The task: Please show all lines of the records that include "improved".

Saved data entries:

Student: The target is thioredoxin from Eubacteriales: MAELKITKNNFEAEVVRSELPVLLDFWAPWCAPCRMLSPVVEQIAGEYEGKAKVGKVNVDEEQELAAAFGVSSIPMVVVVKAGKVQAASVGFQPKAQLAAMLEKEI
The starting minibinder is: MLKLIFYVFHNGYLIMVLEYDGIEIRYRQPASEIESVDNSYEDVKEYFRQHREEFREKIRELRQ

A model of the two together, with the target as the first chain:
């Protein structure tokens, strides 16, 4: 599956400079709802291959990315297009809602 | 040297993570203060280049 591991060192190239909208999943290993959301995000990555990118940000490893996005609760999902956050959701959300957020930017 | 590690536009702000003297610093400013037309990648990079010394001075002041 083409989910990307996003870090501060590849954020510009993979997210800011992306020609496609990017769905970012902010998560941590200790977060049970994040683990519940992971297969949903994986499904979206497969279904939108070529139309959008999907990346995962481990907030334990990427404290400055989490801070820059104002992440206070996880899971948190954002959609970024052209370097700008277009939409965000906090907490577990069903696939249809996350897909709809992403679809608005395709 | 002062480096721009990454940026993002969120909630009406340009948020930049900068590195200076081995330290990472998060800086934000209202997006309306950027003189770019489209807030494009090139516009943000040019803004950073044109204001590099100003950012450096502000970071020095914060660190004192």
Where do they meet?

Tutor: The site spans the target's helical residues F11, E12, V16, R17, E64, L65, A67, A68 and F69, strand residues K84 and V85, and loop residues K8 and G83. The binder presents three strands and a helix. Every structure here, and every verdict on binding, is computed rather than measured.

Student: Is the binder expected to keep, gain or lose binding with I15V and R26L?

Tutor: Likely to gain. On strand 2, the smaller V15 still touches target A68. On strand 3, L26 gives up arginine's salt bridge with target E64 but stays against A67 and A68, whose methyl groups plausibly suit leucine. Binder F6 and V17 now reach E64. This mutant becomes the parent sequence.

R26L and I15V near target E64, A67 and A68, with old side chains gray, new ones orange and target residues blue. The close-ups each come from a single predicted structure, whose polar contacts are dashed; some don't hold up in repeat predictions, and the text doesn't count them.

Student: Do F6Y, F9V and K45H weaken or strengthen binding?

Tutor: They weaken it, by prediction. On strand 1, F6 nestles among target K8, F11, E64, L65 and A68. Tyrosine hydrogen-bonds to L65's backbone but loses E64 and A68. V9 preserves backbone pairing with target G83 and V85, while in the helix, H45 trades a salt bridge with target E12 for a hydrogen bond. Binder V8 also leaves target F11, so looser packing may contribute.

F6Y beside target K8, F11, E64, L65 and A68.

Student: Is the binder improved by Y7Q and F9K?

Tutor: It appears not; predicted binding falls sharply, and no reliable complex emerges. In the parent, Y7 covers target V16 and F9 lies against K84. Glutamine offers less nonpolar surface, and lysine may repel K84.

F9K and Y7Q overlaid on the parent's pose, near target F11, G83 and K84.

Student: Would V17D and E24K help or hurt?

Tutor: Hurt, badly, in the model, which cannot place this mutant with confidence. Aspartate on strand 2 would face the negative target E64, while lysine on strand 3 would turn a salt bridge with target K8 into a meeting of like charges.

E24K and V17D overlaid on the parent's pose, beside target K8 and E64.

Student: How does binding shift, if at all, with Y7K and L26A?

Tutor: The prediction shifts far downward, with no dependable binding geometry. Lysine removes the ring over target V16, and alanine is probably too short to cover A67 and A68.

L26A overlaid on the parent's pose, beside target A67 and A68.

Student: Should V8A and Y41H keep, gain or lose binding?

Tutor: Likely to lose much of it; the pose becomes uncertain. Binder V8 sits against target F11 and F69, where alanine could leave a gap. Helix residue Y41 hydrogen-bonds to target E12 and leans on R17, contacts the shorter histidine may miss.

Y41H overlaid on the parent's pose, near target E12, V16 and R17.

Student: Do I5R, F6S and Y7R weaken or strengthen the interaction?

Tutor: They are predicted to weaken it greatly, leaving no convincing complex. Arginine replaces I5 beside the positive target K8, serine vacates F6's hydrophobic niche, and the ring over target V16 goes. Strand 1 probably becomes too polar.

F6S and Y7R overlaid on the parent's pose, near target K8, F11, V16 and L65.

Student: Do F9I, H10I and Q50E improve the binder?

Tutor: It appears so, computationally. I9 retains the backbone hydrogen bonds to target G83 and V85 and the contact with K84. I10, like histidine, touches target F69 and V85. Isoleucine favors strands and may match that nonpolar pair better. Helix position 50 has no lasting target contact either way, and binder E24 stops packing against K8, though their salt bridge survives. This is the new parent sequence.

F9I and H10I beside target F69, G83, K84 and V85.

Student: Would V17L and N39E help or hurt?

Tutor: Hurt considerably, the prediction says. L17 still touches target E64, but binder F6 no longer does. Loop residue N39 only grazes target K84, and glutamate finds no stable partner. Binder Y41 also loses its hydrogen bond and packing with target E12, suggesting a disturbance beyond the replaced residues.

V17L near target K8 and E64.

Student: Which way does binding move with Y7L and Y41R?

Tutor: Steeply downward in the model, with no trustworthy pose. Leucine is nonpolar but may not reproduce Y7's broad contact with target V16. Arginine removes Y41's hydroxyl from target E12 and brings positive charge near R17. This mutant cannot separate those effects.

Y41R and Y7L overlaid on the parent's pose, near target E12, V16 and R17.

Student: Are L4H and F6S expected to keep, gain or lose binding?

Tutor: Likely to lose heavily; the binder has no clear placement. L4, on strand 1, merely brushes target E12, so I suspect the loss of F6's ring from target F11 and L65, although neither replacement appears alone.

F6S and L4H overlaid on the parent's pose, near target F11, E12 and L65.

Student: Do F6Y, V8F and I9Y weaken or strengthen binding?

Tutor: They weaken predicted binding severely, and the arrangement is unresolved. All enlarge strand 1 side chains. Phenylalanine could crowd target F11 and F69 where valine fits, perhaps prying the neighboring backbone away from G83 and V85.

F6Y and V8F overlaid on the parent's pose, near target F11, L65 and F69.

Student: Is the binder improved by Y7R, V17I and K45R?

* * *

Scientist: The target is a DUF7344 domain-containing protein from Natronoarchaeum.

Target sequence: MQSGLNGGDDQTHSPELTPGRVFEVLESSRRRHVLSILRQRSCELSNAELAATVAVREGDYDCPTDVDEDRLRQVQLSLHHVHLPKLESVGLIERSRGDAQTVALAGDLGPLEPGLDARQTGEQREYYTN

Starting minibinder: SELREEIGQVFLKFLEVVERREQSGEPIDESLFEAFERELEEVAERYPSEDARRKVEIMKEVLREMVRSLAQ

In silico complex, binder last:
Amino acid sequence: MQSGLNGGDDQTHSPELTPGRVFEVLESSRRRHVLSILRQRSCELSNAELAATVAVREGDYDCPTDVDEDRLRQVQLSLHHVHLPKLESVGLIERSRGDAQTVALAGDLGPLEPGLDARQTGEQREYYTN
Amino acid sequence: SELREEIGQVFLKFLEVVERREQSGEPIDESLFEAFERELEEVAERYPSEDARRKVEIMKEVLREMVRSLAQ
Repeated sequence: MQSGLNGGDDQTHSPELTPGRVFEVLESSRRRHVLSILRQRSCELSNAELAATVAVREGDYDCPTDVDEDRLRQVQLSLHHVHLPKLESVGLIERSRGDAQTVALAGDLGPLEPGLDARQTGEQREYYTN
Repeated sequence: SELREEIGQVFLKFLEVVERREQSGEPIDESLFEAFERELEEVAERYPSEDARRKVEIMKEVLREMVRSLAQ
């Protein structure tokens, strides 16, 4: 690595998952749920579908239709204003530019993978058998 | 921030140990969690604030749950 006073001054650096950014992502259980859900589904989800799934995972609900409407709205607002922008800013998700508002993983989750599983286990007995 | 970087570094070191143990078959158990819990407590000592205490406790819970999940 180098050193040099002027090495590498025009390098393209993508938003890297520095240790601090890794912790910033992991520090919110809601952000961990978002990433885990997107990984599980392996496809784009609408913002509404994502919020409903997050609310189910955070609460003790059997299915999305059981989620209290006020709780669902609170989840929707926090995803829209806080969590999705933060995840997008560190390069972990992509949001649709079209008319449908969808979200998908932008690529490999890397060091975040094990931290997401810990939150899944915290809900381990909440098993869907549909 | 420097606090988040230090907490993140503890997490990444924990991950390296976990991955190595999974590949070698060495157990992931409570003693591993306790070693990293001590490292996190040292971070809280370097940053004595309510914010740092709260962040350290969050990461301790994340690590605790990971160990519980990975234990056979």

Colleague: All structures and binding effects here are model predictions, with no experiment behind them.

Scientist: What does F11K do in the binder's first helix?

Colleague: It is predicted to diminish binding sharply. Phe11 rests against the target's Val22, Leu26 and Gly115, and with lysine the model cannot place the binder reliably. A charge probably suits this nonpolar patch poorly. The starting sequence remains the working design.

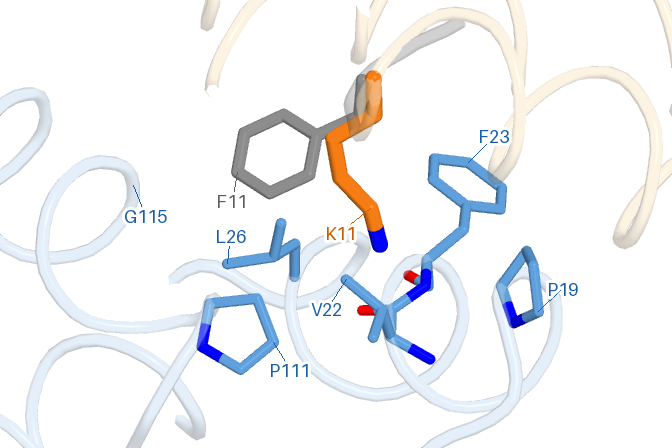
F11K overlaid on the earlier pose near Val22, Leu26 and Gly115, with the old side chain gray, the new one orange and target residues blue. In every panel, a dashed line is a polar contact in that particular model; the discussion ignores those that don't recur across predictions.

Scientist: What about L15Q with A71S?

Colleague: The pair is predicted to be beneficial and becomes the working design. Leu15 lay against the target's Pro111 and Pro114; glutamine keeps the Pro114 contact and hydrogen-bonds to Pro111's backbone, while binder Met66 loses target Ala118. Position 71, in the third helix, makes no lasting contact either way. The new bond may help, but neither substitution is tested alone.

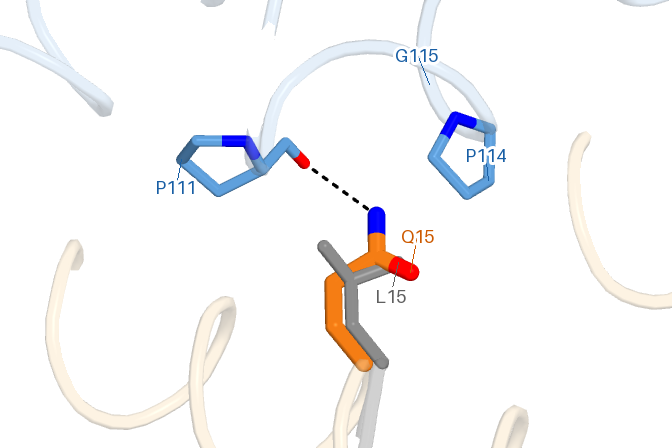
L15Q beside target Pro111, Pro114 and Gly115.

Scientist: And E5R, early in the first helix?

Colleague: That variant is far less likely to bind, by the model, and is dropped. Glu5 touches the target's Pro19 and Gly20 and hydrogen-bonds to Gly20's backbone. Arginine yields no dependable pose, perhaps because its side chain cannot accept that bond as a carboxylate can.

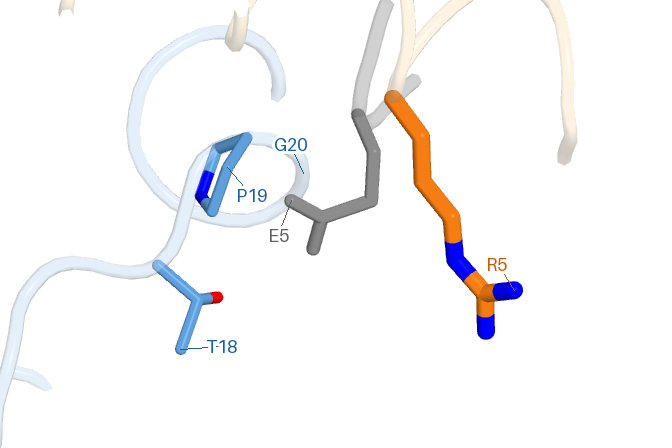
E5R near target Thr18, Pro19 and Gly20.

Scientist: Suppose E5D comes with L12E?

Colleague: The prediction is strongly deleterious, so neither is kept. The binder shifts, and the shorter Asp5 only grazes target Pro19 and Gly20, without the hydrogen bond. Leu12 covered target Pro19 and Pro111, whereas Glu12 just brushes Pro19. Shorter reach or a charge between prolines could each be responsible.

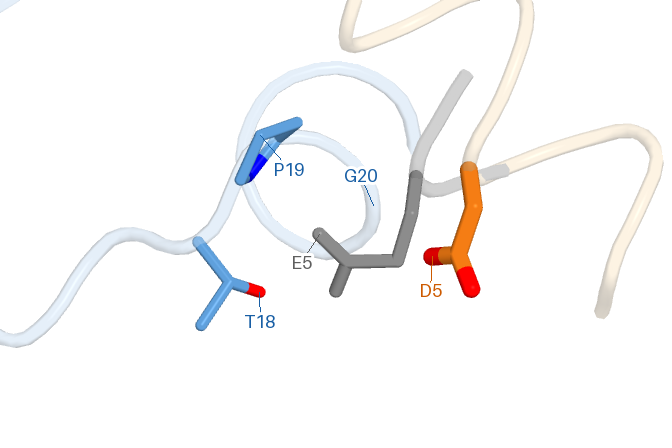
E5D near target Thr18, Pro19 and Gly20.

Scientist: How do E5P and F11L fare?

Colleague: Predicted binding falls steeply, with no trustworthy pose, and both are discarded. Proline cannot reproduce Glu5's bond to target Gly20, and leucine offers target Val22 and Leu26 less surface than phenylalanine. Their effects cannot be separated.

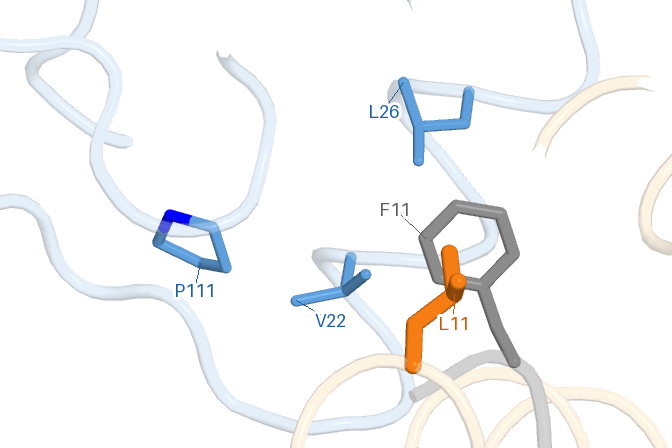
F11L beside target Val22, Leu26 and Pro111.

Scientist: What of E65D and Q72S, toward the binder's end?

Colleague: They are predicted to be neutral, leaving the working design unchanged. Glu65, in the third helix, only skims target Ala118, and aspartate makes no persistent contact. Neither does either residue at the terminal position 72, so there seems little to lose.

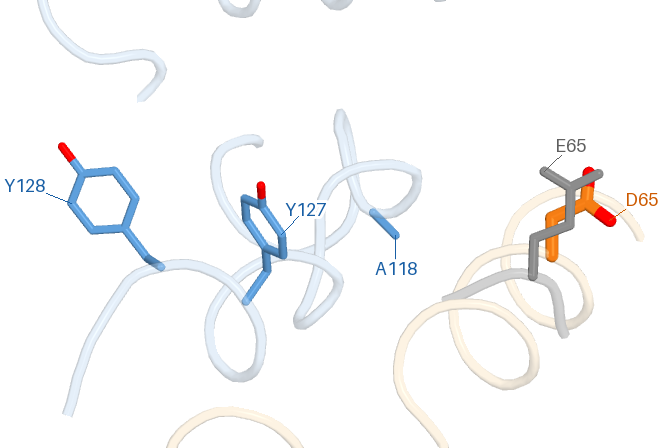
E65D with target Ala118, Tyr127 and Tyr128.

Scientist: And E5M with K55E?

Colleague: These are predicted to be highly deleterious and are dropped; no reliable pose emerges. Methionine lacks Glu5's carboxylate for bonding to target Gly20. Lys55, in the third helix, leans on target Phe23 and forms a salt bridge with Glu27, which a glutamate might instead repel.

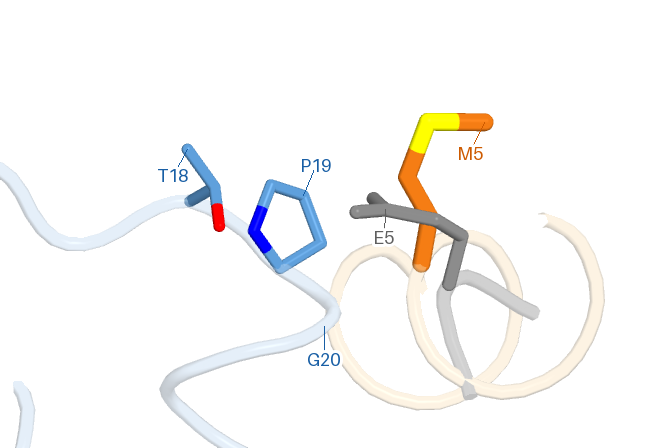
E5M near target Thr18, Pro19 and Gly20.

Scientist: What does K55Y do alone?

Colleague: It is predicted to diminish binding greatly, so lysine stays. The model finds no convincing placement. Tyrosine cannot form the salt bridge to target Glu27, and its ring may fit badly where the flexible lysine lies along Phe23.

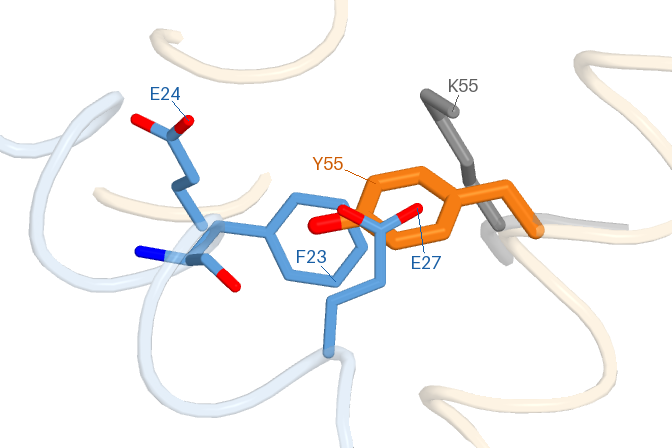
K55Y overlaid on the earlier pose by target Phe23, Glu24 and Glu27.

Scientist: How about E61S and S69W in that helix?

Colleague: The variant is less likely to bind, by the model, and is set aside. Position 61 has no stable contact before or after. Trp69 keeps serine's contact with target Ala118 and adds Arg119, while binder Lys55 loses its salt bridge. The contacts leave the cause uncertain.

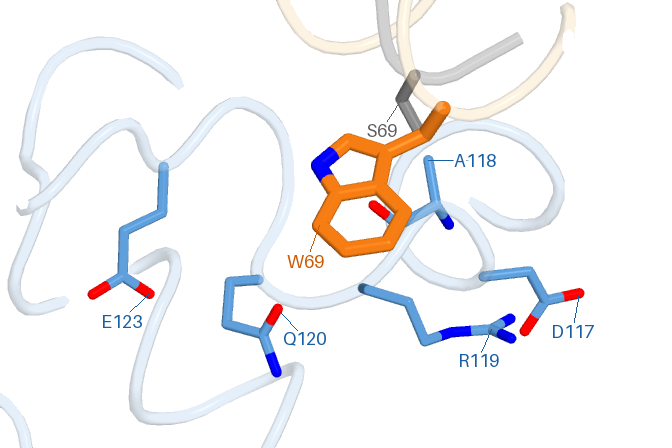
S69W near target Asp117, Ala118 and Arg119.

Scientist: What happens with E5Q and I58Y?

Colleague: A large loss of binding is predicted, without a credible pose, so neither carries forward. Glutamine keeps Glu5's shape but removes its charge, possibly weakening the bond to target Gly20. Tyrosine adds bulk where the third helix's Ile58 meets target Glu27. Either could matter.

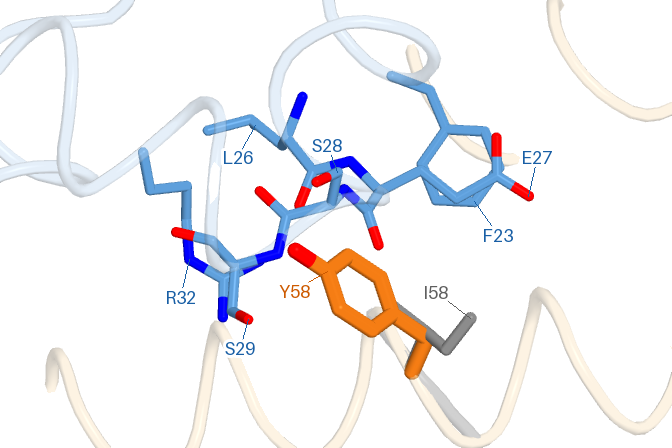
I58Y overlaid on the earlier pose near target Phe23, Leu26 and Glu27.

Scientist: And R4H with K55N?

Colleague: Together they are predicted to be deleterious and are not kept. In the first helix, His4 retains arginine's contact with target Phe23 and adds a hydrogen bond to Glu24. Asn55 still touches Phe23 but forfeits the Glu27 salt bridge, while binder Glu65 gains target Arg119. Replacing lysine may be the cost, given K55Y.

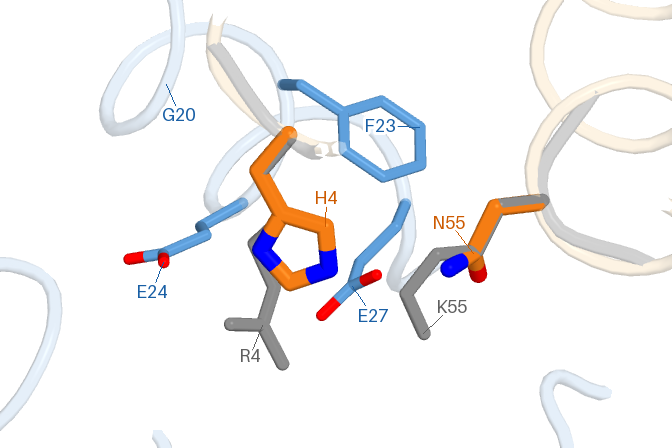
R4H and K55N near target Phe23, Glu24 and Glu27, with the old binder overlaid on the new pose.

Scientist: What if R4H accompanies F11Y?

---

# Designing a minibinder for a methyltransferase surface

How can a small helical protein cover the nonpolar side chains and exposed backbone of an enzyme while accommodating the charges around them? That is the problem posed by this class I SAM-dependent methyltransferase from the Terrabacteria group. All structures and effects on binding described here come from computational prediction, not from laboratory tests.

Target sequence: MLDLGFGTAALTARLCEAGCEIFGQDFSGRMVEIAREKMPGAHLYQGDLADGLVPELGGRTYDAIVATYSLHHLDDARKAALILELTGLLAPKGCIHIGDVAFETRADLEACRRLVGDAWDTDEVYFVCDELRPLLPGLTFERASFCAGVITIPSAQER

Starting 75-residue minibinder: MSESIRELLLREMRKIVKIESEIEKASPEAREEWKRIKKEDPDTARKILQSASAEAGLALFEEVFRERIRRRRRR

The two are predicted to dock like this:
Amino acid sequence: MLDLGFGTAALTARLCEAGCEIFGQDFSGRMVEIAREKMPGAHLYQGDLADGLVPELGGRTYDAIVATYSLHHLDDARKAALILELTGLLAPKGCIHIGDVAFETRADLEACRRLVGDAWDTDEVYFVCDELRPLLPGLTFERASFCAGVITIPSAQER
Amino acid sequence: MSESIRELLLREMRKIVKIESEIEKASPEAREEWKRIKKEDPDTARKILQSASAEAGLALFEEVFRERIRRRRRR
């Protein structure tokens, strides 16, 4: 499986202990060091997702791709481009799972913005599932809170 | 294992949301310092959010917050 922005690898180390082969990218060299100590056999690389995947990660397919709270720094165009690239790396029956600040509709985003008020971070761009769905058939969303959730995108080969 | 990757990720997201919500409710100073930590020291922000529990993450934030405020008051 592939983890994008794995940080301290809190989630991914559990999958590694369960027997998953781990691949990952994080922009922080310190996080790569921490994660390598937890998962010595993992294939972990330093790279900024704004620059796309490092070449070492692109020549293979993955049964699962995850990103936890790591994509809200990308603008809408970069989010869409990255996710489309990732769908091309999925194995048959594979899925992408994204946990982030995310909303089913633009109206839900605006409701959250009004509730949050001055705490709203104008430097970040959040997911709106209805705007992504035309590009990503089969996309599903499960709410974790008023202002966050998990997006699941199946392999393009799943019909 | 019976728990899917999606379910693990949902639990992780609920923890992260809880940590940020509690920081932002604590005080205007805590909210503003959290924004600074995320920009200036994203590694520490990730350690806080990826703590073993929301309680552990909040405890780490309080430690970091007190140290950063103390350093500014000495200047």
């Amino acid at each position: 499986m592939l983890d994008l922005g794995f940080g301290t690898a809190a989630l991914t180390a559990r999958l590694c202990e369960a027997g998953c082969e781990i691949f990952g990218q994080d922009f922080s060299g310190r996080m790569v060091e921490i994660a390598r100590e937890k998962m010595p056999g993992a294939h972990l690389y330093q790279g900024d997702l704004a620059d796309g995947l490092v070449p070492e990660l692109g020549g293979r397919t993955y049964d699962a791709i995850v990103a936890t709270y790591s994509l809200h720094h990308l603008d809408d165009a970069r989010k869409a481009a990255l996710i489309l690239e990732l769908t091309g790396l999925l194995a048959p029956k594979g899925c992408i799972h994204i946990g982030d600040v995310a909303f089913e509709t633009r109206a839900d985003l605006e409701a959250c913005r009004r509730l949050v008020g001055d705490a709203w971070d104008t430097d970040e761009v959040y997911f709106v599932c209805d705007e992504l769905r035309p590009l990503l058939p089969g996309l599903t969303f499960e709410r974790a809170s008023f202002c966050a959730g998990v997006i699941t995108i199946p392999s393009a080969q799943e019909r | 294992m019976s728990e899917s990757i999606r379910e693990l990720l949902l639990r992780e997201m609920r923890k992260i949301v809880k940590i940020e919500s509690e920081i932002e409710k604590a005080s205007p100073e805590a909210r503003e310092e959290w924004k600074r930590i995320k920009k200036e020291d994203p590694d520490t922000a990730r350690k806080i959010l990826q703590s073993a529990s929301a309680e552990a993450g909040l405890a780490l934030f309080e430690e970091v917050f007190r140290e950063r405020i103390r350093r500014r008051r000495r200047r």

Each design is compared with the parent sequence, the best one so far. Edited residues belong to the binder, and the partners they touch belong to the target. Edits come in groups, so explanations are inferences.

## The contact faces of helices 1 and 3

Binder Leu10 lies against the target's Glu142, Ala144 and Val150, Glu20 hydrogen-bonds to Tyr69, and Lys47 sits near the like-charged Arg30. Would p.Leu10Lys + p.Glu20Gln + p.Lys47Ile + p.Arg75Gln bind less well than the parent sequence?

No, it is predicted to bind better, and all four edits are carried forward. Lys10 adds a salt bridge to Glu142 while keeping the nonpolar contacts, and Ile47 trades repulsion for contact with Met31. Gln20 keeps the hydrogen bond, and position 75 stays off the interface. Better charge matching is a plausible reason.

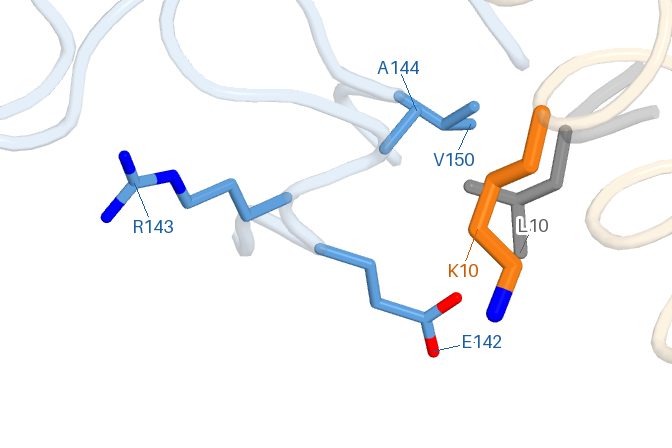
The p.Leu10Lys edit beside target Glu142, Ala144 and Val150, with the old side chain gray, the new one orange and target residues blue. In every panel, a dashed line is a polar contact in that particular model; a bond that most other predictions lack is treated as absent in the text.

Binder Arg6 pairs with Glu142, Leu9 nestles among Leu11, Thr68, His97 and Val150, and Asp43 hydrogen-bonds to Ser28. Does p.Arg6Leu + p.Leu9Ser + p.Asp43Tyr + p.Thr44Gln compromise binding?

Your solution:
Student: Is the binder improved by Y7Q and F9K?
Student: Is the binder improved by Y7R, V17I and K45R?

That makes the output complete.